Monday, July 23, 2007

Monday 23 July 2007

This week we will walk through some material dealing with Spirit-Led Imagination from "Mandate to Difference by Walter Brueggemann.

Worship is an act of poetic imagination that aims to reconstrue the world. It is an act of imagination , by which I mean it presents lived reality in images, figures, and metaphors that defy our conventional structures of plausibility and that host alternative scenarios of reality that cut beyond our conventional perceptual field. This act of imagination that offers an alternative world is, perforce, a poetic act; that is, it is given us in playful trances and hints that come at us sideways and that do not conform to any of our usual categories of understanding and explanation. The practice of such poetic imagination that invites us playfully to alternative reality is deeply rooted in old texts, old memories, and old practices; it nonetheless requires contemporary, disciplined, informed imagination to sustain alternative vision.

So, in worship we take things apart and re-view them. This is not necessarily in a logical and analytical manner. Rather, it is with the stories of and adventures of the faithful of the past brought into the present through lesson, hymns, songs, silence, the meal, and all the other movements and world and actions that make worship - worship. Here it is called a "poetic act." I so agree with this statement because it leaves open the possibility for life being found or encountered or tripping us up even when we come to the liturgy carrying all the baggage of the day. In worship we are invited to let go and look beyond what is right in front of us and let our lives journey outside of what has become our routine or pattern. Worship - within its order and predictable nature - is a surprise ready to happen. Like an image that turns up as we move from one line of hymn to another, our hearts and minds are invited to expand and be renewed. This all comes into our worship from voices of the past but within settings that can be quite a part of today's life. In our new Evangelical Lutheran Worship hymnal, I like the fact that the musical styles of the liturgies bring us such a variety. Of course, the variety can be greater than what is presented...but it helps ordinary folk see the discipline and pattern of worship in ways that make us re-view them. When that can happen in worship - when the old and new can blend to pull us into a new perspective of life within the Reign of God - we are all blessed.
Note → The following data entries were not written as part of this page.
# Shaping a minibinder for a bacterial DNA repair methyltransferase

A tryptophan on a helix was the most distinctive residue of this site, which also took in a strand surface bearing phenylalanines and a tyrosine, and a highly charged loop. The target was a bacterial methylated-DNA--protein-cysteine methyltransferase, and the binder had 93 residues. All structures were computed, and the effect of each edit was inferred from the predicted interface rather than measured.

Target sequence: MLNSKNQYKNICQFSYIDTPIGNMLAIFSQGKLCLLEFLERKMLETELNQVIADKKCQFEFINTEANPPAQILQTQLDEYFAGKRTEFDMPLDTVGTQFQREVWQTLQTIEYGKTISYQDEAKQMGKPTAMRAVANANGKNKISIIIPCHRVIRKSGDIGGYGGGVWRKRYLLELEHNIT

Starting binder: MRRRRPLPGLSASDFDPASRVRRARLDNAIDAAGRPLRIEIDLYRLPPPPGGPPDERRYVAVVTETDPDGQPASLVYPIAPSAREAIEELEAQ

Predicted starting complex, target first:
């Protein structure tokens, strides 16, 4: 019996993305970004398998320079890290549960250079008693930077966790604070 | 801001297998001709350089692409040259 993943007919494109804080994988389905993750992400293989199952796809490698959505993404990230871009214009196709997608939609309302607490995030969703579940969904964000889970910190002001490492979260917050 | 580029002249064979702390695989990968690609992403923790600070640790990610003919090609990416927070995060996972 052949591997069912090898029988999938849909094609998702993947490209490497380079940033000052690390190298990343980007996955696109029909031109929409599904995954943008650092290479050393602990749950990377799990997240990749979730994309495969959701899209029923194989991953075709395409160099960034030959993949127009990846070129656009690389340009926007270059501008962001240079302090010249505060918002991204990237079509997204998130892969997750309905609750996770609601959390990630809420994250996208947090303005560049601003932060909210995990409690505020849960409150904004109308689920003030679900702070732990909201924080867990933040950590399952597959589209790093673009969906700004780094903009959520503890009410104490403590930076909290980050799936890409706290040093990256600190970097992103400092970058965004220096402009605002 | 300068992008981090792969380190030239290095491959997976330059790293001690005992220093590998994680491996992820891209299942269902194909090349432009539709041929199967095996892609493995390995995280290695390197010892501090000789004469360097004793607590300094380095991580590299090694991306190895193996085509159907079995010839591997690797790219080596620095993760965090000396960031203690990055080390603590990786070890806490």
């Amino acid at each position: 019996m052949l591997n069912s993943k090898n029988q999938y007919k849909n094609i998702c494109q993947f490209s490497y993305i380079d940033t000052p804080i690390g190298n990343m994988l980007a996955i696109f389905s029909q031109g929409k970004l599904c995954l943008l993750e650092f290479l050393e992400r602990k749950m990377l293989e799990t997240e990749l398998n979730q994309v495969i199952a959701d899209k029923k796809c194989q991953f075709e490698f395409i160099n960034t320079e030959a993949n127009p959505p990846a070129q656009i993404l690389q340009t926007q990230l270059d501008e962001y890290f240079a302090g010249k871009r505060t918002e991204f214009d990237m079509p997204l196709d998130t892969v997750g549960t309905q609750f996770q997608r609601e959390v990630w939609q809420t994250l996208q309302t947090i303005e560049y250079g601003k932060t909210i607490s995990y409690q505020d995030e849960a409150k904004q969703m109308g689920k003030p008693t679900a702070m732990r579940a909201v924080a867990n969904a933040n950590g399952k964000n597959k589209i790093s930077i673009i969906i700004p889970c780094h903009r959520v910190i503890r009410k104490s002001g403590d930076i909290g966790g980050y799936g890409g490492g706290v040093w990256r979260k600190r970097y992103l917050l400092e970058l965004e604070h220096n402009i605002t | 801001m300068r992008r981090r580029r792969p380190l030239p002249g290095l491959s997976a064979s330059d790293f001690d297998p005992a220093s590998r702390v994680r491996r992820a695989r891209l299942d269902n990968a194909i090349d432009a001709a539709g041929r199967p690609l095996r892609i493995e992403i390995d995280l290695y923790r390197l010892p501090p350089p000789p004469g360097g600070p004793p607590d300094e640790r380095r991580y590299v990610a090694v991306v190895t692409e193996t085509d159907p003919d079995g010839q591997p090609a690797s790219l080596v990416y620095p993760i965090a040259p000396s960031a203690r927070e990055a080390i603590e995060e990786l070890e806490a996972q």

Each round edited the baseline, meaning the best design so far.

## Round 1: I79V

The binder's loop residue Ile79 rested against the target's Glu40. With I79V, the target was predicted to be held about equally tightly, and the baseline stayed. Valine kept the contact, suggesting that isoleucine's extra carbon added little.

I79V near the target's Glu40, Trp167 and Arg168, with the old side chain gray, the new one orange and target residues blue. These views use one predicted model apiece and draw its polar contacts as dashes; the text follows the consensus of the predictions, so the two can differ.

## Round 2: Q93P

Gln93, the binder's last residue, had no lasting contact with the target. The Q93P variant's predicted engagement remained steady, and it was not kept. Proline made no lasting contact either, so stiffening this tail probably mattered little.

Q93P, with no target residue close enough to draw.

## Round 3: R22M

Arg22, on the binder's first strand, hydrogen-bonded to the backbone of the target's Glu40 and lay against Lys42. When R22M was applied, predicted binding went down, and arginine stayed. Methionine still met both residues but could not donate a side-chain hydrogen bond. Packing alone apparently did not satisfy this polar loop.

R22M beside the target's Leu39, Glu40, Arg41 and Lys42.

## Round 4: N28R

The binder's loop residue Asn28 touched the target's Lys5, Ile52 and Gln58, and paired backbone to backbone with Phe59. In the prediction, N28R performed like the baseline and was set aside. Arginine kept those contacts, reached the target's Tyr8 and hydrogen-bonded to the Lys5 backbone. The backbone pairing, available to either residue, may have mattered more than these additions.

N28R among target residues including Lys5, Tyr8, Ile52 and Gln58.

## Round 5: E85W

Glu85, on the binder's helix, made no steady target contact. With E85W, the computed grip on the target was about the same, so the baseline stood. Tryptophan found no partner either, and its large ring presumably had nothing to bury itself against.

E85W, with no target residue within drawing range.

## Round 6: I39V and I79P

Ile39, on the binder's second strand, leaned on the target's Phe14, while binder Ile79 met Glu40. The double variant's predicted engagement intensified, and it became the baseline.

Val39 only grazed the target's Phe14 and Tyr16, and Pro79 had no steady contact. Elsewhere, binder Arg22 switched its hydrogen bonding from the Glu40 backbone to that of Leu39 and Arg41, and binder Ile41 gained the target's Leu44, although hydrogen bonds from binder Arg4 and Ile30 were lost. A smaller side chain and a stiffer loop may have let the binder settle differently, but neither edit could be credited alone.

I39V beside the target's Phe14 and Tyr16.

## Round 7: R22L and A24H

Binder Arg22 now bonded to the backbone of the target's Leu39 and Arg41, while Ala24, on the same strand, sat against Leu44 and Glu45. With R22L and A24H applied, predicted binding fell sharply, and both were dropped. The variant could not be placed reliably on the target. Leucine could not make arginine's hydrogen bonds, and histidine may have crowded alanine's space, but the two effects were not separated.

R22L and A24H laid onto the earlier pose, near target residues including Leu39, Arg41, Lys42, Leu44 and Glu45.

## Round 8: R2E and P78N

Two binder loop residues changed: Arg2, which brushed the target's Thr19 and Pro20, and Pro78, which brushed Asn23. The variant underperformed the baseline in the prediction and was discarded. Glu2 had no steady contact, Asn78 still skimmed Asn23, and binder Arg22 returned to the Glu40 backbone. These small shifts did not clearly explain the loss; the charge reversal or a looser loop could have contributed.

Connection: Some days we all simply need to let go and take what is to come...as it comes. Let the day surprise us. Let it tickle us with what is not yet a part of who we plan to be.

Come, Lord of Grand Hopes and Grand Imagination, come and lift up our eyes and our hearts so that we will risk walking in new ways and letting our heart roam through this day as your Spirit it nudges us and pulls us and offers us alternative ways to see and live within this day. Amen.